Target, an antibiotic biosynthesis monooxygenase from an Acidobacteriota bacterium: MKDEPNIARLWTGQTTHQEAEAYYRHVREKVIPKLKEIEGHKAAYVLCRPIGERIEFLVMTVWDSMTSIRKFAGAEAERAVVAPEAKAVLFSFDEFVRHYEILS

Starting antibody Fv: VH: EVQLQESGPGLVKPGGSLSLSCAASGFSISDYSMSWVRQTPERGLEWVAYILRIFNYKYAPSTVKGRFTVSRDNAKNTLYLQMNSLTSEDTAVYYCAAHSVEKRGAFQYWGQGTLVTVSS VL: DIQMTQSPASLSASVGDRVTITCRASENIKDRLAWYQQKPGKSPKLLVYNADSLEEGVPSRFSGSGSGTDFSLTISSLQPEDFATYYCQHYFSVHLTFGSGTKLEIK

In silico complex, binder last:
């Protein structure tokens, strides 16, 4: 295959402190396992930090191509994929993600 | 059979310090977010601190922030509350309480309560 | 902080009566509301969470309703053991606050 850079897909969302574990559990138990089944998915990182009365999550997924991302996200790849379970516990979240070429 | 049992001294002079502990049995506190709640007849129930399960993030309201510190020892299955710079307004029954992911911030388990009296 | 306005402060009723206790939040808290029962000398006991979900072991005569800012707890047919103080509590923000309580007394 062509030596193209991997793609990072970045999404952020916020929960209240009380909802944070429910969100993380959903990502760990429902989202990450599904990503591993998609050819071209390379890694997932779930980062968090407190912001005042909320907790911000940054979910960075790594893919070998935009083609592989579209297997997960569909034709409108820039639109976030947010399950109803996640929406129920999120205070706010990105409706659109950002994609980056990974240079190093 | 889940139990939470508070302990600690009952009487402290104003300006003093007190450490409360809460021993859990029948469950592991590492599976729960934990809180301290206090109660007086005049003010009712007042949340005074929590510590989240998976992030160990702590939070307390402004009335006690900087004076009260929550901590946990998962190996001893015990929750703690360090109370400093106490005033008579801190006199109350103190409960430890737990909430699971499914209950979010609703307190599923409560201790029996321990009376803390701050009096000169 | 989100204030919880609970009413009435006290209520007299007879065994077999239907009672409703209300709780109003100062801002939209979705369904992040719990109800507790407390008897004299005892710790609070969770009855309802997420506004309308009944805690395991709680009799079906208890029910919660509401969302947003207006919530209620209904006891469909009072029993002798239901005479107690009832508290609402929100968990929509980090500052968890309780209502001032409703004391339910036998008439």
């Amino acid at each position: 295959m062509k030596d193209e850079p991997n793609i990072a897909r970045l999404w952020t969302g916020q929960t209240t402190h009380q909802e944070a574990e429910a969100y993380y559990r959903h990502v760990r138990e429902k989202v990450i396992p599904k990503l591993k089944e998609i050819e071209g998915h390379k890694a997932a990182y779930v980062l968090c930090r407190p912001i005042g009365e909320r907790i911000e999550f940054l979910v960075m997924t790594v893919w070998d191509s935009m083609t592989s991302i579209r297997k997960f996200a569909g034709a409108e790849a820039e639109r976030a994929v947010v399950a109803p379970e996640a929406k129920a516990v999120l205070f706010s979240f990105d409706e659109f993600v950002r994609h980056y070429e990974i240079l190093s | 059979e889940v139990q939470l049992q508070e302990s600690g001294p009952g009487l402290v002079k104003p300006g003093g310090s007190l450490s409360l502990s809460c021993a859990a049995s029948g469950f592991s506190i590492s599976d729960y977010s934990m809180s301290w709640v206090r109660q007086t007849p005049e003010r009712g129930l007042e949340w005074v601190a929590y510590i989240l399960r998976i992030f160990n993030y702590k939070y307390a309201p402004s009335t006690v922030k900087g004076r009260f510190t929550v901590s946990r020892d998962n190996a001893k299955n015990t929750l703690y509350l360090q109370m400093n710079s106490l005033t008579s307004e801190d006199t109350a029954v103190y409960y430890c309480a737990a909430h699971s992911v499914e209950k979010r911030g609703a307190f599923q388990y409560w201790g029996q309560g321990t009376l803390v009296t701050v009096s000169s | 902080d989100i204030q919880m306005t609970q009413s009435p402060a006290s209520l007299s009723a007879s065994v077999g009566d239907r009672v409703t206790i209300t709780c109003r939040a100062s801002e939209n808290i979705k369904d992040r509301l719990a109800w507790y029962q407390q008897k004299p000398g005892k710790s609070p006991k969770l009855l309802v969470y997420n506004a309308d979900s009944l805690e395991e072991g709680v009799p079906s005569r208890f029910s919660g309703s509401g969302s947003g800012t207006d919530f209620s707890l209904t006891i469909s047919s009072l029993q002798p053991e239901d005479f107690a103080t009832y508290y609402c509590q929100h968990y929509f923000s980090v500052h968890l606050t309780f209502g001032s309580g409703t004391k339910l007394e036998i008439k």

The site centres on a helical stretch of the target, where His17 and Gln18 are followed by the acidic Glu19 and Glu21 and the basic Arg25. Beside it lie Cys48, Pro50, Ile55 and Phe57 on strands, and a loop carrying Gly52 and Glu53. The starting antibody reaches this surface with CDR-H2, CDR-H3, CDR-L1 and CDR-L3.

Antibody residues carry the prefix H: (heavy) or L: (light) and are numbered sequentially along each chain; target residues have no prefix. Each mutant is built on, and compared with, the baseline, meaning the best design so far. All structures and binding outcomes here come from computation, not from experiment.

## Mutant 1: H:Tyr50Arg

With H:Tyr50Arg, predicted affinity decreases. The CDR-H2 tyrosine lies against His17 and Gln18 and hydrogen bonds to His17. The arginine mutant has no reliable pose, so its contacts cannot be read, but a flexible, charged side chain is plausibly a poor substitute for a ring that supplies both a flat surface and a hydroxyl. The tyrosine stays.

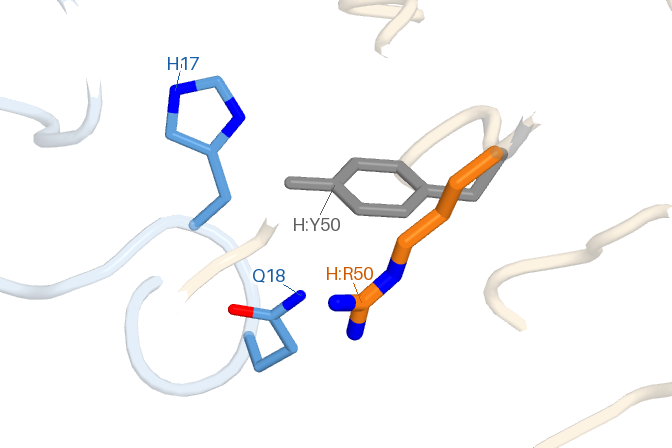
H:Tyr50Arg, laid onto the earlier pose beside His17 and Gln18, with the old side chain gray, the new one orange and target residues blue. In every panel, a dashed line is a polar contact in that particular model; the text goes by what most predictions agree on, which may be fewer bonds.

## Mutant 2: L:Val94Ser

*Task objective*: With the pictures left out, copy exactly the lines from the one containing "Antibody residues carry" through the final line of the records above, both included.

*Answer to this exercise*:
Antibody residues carry the prefix H: (heavy) or L: (light) and are numbered sequentially along each chain; target residues have no prefix. Each mutant is built on, and compared with, the baseline, meaning the best design so far. All structures and binding outcomes here come from computation, not from experiment.

## Mutant 1: H:Tyr50Arg

With H:Tyr50Arg, predicted affinity decreases. The CDR-H2 tyrosine lies against His17 and Gln18 and hydrogen bonds to His17. The arginine mutant has no reliable pose, so its contacts cannot be read, but a flexible, charged side chain is plausibly a poor substitute for a ring that supplies both a flat surface and a hydroxyl. The tyrosine stays.

H:Tyr50Arg, laid onto the earlier pose beside His17 and Gln18, with the old side chain gray, the new one orange and target residues blue. In every panel, a dashed line is a polar contact in that particular model; the text goes by what most predictions agree on, which may be fewer bonds.

## Mutant 2: L:Val94Ser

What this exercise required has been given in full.